Sunday Sport
- A 2021 example of the tabloid's satirical headlines
- Type: Sunday newspaper
- Format: Tabloid
- Owner: David Sullivan
- Publisher: Sunday Sport (2011) Ltd (original publisher Sport Newspapers)
- Editor: Nick Appleyard
- Founded: 1986
- Headquarters: City View House 5 Union Street, Ardwick, Manchester, M12 4JD, United Kingdom

= Sunday Sport =

British tabloid newspaper

The Sunday Sport is a British tabloid newspaper founded by David Sullivan in 1986. It mainly publishes images of topless female glamour models, and is also known for publishing sensationalised, fictionalised, and satirical content alongside celebrity gossip and sports coverage. A sister daily title, the Daily Sport, was launched in 1991. In 2007, Sullivan sold both titles for £40 million to Sport Media Group; following declining circulation, that company entered administration on 1 April 2011. Shortly afterwards, Sullivan reacquired the Sunday Sport for £50,000, while the Daily Sport went online-only under separate ownership.

As of January 2026, the tabloid publishes three times a week as the Sunday Sport (Sundays), the Midweek Sport (Wednesdays), and the Weekend Sport (Fridays). The tabloid was previously available in mainstream retailers such as Tesco and The Co-op, but following the decline of lads' mags and Page 3 from the late 2000s, it has become available only in independent newsagents. It remains the only remaining British tabloid to feature nudity. Its website was taken offline in 2025, due to the Online Safety Act requirement that it provide age verification for users.

==History==
Founded by David Sullivan, the Sunday Sport first appeared on newsstands on 14 September 1986. It quickly became known for its outlandish and farcical content, with headlines such as "Adolf Hitler Was A Woman", "Aliens Turned Our Son Into A Fish Finger", and "Donkey Robs Bank". Its editors have included Michael Gabbert, Tony Livesey, Paul Carter, and Nick Appleyard. A sister daily title, the Daily Sport, launched in 1991. Livesey's 1998 book Babes, Booze, Orgies and Aliens: The Inside Story of Sport Newspapers offers an insider's perspective on the tabloid's first decade.

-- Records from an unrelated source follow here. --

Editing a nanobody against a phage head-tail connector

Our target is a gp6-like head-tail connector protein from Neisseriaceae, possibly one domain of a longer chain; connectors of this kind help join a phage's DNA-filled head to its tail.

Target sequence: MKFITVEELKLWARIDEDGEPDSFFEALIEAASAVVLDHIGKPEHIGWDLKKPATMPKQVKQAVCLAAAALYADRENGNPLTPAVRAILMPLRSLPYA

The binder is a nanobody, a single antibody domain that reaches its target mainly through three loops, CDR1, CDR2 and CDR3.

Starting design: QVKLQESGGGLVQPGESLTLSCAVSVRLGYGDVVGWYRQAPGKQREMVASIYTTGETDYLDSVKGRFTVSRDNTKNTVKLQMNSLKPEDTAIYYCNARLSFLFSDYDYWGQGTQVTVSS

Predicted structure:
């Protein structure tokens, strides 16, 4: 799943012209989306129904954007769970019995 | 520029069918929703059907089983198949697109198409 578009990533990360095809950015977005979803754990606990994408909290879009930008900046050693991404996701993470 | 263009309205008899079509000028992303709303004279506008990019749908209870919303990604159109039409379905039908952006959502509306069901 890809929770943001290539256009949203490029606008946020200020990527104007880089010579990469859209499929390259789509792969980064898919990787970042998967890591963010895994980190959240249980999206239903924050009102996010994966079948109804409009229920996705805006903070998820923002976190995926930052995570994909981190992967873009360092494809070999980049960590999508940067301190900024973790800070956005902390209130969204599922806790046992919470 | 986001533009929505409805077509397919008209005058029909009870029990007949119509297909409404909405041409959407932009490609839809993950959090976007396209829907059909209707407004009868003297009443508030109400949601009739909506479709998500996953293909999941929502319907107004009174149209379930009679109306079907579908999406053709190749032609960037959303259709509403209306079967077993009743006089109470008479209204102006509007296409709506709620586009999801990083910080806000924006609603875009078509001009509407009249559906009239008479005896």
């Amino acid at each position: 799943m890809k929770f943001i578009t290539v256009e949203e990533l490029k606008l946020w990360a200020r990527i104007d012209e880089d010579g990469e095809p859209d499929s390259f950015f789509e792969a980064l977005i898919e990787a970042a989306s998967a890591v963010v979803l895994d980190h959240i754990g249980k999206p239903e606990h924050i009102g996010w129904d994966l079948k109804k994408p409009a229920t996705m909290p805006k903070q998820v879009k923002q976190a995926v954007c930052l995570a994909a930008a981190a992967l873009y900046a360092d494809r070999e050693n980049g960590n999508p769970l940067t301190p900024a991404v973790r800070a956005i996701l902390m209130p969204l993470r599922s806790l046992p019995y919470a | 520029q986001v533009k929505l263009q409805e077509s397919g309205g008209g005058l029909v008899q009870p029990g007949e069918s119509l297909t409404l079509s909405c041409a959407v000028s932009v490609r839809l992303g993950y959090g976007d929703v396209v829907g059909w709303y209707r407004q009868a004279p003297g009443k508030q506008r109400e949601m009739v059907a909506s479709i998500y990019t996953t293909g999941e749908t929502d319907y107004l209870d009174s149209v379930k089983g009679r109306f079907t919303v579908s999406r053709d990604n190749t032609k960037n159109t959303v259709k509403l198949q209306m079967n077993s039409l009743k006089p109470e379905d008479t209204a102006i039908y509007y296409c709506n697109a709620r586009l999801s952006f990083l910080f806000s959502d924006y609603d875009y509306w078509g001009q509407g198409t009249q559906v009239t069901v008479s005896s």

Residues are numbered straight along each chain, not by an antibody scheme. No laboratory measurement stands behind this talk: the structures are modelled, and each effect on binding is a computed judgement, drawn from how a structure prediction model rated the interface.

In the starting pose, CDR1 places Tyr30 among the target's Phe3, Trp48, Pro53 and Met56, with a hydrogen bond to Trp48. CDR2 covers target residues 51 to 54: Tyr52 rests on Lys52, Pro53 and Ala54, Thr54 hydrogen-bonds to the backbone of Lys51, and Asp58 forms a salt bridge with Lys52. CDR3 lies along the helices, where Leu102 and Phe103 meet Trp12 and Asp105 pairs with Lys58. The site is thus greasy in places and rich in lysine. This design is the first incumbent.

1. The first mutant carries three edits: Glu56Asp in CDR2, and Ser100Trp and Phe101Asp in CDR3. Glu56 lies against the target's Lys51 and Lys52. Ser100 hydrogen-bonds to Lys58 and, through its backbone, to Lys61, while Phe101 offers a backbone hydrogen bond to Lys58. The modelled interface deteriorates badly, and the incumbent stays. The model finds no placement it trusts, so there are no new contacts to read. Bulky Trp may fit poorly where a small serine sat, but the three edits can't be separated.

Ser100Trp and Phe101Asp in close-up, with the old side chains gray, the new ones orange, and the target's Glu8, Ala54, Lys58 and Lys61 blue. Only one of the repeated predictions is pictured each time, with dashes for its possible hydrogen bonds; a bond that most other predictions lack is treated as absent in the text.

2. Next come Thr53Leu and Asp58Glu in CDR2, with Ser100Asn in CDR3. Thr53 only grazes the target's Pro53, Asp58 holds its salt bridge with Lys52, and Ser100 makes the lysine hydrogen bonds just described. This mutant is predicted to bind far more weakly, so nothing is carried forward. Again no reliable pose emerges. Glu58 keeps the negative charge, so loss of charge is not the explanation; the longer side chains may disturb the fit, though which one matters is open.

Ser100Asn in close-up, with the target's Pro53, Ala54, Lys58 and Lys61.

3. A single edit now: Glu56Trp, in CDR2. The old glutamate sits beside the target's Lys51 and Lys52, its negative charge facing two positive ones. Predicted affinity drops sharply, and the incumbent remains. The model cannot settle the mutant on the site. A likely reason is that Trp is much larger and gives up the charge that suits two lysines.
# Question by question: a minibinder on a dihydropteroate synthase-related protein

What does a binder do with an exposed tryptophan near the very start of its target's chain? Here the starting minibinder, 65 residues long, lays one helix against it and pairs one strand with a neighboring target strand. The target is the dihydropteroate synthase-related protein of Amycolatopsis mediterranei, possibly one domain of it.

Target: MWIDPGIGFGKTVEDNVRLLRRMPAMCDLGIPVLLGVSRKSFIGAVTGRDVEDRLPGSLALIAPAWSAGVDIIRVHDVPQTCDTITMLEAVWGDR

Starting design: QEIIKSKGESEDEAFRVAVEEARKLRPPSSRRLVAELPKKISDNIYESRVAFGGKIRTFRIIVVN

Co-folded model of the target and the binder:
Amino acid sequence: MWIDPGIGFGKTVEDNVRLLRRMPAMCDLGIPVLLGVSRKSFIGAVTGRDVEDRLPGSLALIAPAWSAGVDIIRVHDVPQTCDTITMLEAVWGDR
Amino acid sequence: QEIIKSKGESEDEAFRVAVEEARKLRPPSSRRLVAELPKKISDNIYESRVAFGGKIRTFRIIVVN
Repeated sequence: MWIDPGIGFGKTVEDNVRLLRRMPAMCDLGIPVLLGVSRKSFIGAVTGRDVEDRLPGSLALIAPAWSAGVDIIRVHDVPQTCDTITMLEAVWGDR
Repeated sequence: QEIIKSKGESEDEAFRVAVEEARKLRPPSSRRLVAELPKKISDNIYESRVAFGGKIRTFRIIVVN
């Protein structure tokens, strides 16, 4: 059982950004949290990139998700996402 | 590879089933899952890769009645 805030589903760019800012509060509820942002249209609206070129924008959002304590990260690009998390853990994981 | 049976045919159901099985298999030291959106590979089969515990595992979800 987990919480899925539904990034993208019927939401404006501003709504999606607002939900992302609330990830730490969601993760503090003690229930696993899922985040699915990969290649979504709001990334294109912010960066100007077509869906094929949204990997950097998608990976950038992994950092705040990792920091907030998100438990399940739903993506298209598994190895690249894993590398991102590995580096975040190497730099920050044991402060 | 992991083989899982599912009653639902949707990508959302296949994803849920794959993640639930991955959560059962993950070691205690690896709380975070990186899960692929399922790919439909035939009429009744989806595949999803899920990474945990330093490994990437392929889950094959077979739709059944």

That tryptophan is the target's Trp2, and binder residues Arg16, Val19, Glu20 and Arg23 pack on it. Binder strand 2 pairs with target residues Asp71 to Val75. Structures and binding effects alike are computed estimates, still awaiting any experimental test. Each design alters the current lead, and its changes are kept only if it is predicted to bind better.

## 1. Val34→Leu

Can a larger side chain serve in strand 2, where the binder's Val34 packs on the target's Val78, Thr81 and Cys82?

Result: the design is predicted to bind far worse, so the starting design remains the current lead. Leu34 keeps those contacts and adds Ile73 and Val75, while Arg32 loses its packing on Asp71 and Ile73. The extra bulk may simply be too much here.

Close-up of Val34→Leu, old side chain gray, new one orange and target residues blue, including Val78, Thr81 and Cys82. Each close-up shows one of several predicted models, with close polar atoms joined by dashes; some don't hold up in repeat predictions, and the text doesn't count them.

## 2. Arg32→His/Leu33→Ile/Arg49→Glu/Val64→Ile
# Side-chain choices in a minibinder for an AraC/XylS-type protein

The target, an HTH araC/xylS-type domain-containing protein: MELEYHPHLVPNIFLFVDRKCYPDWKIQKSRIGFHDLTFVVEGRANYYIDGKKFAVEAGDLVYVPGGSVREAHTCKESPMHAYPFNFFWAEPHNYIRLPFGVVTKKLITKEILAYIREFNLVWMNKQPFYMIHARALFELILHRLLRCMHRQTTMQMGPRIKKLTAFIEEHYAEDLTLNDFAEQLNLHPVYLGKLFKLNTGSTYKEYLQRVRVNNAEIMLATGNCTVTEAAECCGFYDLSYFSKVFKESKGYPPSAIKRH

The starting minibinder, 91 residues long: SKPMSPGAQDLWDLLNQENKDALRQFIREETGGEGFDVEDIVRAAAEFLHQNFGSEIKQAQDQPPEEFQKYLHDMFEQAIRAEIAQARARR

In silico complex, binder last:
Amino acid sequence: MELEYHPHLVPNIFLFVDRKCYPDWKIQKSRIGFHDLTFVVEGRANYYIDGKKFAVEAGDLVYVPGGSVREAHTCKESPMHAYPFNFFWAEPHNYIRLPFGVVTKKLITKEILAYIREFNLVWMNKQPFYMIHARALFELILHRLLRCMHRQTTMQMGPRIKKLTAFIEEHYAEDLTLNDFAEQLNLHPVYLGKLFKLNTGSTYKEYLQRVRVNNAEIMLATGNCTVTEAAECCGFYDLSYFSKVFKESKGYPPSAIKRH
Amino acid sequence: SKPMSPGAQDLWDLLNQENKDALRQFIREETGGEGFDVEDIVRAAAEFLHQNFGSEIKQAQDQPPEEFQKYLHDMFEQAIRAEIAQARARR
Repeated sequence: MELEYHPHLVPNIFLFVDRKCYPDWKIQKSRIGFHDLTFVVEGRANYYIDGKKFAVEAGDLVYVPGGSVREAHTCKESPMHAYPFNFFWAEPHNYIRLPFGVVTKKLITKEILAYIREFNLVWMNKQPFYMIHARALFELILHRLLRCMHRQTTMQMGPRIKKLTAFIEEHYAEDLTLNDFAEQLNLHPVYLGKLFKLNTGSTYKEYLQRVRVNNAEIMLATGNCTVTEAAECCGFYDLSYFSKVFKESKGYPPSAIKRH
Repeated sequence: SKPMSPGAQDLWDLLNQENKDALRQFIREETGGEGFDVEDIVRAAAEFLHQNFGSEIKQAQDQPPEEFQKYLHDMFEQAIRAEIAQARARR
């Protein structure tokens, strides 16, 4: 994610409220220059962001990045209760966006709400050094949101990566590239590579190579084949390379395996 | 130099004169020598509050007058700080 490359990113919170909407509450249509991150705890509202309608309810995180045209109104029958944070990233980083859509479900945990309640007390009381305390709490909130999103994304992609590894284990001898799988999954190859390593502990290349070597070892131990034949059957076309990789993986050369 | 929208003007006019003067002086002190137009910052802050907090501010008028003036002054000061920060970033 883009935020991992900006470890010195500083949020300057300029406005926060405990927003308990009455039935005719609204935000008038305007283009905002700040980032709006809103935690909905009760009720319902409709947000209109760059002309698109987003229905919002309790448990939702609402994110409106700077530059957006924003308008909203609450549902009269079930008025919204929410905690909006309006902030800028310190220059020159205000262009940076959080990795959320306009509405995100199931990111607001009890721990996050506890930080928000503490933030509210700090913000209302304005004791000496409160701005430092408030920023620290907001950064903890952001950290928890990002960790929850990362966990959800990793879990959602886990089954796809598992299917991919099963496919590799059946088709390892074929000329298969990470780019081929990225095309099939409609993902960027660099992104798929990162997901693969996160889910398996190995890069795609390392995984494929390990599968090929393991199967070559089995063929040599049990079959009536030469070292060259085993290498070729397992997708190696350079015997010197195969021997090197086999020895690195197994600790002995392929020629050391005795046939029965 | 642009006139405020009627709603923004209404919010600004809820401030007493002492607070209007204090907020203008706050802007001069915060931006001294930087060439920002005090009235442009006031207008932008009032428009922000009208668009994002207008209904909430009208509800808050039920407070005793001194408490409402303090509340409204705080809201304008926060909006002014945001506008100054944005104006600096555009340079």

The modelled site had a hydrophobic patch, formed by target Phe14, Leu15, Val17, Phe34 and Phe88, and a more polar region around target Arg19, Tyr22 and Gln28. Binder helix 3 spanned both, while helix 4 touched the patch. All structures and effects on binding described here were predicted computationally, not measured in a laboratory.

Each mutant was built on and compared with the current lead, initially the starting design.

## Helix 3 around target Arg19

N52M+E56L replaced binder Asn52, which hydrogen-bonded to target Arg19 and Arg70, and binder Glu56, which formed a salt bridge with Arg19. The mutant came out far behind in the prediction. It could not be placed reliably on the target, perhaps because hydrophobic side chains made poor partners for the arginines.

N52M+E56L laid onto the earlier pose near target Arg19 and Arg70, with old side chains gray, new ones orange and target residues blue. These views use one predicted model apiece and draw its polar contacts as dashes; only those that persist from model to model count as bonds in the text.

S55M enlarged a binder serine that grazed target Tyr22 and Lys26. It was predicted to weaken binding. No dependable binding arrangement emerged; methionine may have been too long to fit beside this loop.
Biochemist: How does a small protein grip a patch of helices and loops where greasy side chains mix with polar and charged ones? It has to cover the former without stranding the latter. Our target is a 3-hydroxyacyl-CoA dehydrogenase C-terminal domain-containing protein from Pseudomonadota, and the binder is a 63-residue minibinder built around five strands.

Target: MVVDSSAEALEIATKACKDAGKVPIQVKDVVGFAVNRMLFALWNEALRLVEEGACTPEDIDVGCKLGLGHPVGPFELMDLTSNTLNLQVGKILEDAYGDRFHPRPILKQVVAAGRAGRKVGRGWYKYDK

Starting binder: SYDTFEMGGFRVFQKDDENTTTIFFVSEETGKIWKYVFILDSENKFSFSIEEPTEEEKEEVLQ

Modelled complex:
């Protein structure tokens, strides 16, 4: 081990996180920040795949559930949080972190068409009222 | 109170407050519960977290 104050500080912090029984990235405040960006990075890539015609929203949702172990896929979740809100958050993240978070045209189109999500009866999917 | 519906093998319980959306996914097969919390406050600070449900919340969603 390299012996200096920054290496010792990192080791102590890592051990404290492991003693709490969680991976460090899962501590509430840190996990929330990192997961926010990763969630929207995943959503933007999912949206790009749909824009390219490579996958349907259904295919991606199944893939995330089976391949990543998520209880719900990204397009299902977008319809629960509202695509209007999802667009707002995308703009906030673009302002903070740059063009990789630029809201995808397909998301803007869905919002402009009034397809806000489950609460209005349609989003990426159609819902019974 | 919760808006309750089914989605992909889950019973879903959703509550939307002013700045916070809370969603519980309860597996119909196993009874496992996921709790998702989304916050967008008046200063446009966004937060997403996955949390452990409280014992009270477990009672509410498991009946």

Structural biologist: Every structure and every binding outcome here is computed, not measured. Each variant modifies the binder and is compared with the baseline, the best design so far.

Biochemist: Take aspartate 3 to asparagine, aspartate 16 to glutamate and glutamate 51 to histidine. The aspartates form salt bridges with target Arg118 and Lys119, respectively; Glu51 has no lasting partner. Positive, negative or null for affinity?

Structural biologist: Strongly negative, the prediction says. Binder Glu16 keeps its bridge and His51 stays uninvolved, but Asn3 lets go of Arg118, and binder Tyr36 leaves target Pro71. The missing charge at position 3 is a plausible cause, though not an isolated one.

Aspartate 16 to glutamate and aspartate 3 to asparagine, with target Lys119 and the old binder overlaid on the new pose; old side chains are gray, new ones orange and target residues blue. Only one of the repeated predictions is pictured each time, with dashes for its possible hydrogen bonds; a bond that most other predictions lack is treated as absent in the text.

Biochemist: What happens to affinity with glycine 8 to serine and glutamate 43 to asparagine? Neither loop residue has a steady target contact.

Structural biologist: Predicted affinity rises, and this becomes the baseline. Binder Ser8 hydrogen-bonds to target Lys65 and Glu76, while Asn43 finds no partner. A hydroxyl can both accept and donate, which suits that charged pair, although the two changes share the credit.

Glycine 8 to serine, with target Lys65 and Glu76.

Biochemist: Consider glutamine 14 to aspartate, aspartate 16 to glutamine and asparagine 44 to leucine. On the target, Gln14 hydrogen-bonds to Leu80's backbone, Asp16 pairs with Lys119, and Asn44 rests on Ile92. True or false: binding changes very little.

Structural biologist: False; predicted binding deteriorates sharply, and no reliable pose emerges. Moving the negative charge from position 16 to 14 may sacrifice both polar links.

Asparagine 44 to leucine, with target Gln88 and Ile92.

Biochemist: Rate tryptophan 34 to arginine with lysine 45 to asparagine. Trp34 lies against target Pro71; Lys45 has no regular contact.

The Sunday Sport capitalised on the popularity of The Suns Page 3 feature by making sexualised content its primary focus. Topless glamour models were printed across multiple pages and a "nipple count" was published to highlight how many exposed breasts the issue featured. The tabloid courted controversy by featuring 15-year-old aspiring glamour models in scantily clad poses, counting down the days until it could legally show them topless on their 16th birthdays, as it did with Linsey Dawn McKenzie and Hannah Claydon, among others.

The Sunday Sports circulation reached an all-time high of 167,473 in 2005, and Sullivan sold his Sunday Sport and Daily Sport titles in 2007 for £40 million. Circulation declined markedly thereafter, with the new owner, Sport Media Group, withdrawing the titles from the newspaper industry's monthly circulation audit in 2009. In the same year, Sullivan stepped in to save Sport Media Group with a £1.68 million loan. The company entered administration on 1 April 2011, at which point publisher Richard Desmond refused to continue printing the titles because of outstanding debts. The Sunday Sport returned to newsstands several weeks later on 8 May 2011, after Sullivan reacquired it for £50,000. The Daily Sport was sold off separately to Grant Miller.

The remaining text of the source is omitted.